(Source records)
■ ■ ■ ■ ■
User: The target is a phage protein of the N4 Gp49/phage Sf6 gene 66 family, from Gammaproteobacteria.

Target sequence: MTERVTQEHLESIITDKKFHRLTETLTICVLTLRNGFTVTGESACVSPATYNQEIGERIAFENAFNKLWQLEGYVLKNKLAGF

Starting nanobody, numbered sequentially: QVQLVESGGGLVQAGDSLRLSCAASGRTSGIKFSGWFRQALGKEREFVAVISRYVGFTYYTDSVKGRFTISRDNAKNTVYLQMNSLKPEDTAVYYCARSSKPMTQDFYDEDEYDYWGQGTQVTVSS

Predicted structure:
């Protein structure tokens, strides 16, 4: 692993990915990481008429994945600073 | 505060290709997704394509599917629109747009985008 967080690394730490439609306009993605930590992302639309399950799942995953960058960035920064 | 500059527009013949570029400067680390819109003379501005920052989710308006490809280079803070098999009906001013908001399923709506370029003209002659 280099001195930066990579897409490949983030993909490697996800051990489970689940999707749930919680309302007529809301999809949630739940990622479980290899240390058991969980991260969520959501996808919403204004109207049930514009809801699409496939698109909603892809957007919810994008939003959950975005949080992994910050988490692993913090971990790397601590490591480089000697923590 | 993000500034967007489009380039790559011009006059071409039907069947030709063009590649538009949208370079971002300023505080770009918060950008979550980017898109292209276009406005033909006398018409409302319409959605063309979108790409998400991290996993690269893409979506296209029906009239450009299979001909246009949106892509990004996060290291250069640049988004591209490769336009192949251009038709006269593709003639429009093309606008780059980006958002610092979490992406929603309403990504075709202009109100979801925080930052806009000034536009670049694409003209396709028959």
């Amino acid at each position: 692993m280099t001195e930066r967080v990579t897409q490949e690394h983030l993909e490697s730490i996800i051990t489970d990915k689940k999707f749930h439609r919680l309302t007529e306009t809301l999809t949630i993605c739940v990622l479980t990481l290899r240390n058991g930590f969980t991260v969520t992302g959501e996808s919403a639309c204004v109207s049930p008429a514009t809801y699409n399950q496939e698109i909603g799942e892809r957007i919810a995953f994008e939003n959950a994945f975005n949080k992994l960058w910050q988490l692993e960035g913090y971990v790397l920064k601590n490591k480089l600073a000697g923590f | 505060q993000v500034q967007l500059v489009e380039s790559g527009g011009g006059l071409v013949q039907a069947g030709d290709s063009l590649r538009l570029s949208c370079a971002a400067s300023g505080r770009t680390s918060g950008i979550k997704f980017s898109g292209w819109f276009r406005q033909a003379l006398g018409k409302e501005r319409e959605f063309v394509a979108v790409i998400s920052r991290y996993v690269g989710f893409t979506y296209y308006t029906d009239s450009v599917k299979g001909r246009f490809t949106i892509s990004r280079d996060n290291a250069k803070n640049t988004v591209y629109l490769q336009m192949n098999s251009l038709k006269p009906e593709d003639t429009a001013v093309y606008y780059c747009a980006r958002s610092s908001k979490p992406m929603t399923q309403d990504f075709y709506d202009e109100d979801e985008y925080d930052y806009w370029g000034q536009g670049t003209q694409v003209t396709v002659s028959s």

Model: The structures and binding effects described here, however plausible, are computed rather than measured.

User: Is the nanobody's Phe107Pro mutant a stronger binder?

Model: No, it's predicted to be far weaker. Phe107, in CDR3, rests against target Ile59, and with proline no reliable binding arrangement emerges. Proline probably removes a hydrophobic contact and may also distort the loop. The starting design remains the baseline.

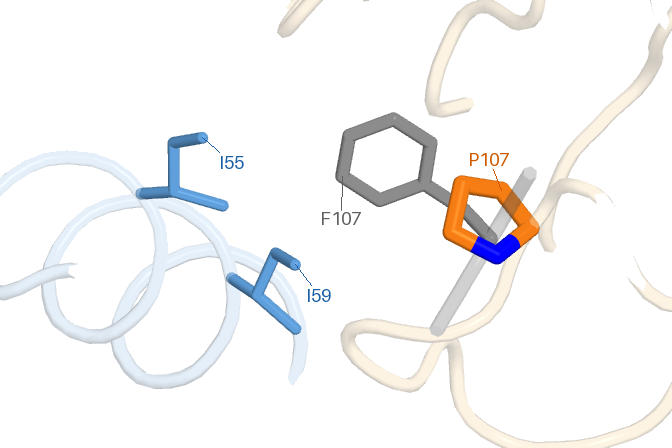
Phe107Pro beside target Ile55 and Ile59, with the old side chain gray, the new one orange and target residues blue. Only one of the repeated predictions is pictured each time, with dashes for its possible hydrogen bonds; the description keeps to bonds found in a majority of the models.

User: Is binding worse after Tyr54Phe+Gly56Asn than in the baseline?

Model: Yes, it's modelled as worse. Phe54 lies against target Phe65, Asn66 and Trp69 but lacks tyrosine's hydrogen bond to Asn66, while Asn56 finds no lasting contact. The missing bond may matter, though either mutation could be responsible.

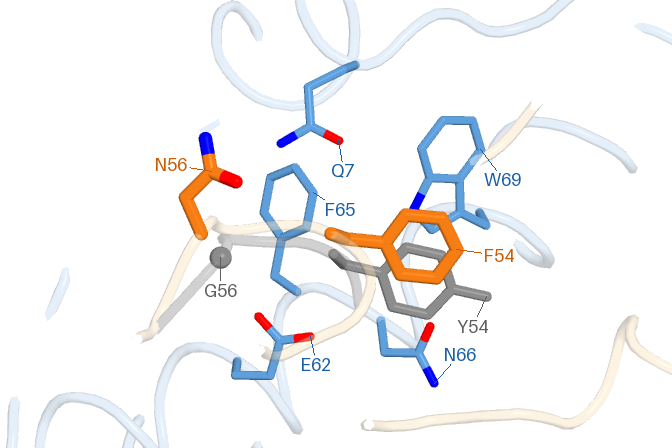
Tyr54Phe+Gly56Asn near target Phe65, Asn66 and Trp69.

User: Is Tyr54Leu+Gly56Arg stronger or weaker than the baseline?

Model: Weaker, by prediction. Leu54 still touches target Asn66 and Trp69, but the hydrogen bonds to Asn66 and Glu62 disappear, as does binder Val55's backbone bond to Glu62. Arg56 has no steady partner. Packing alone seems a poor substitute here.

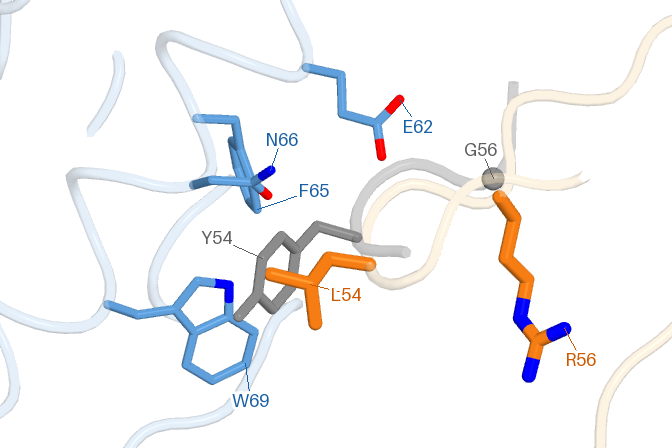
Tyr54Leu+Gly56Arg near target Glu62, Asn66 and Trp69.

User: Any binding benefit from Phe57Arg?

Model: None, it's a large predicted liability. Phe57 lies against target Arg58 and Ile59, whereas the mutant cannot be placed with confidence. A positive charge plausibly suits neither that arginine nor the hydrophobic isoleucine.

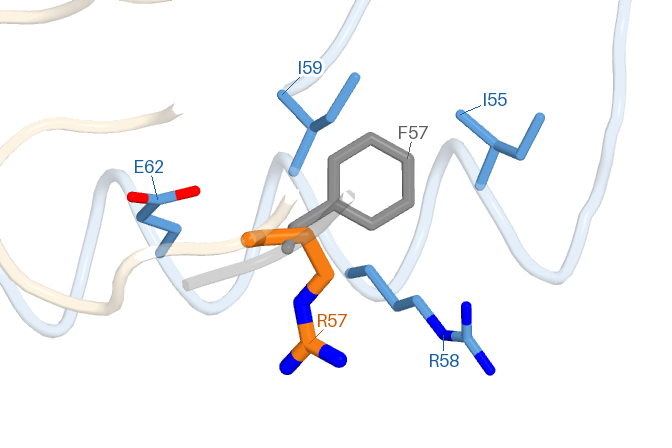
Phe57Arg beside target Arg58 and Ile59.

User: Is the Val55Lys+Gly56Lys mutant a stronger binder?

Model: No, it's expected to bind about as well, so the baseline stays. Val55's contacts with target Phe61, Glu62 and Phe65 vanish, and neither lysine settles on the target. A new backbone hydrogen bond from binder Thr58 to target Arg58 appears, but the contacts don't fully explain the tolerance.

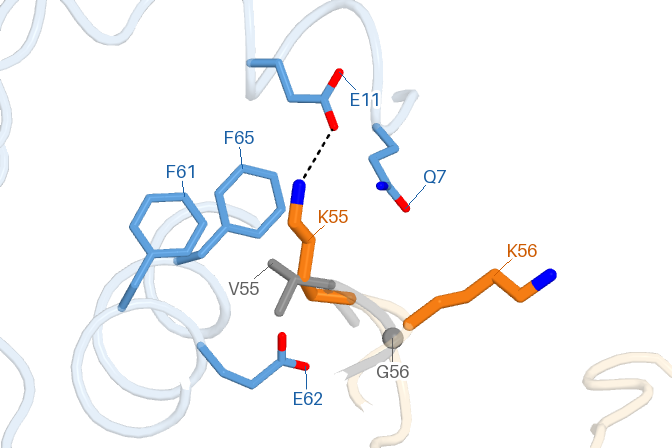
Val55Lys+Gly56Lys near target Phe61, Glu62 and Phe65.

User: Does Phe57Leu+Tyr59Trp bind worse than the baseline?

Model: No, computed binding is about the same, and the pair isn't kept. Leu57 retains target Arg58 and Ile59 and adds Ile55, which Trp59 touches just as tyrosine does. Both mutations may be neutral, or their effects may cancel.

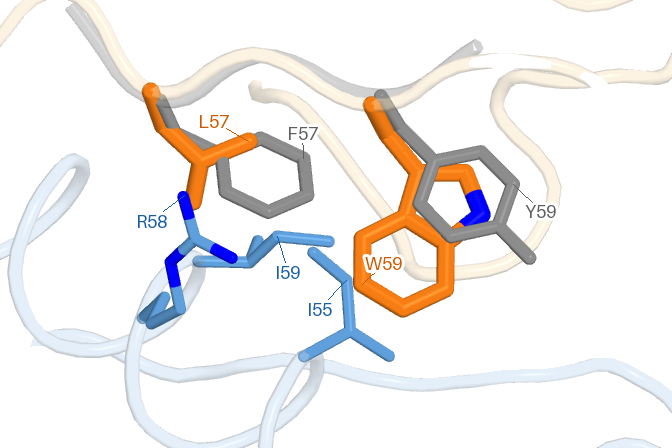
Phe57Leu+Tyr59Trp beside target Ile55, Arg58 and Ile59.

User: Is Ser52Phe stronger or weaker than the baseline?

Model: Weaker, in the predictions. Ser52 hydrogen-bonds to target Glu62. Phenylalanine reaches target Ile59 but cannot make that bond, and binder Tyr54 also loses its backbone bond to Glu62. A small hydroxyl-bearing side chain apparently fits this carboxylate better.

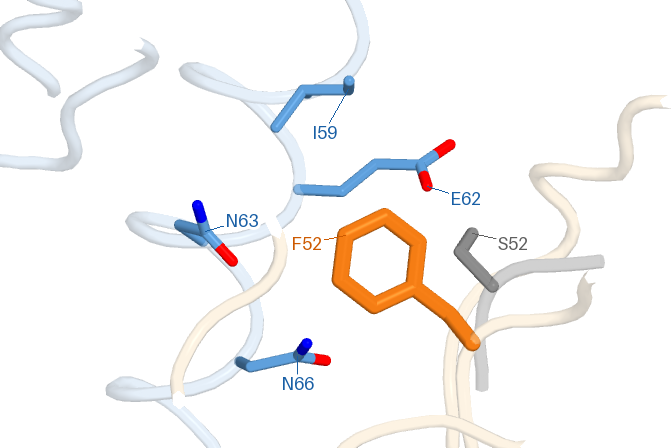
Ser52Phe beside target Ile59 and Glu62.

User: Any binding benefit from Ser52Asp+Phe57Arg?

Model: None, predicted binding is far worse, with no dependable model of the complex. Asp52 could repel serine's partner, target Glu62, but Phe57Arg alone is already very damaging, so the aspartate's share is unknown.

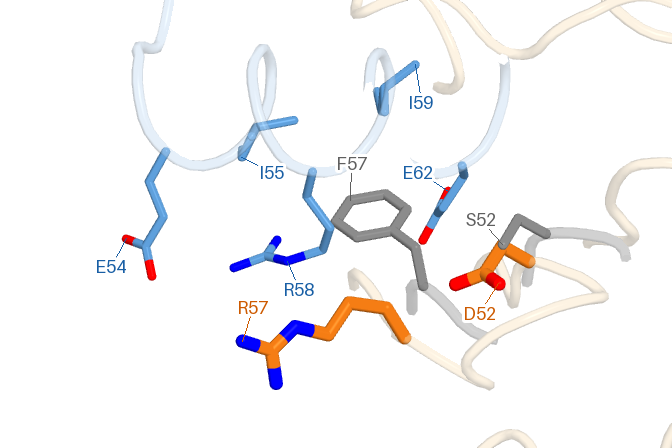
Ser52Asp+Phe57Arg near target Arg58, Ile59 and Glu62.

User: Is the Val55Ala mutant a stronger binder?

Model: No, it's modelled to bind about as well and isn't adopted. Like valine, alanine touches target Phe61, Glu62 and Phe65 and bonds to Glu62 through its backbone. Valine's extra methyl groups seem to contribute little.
■ ■ ■ ■ ■
▸ EXERCISE
An exact copy of the lines from the one with "Ser52Asp+Phe57Arg near target" to the final line of the entries is all that the answer should hold.

▸ FINISHED TASK
Ser52Asp+Phe57Arg near target Arg58, Ile59 and Glu62.

User: Is the Val55Ala mutant a stronger binder?

Model: No, it's modelled to bind about as well and isn't adopted. Like valine, alanine touches target Phe61, Glu62 and Phe65 and bonds to Glu62 through its backbone. Valine's extra methyl groups seem to contribute little.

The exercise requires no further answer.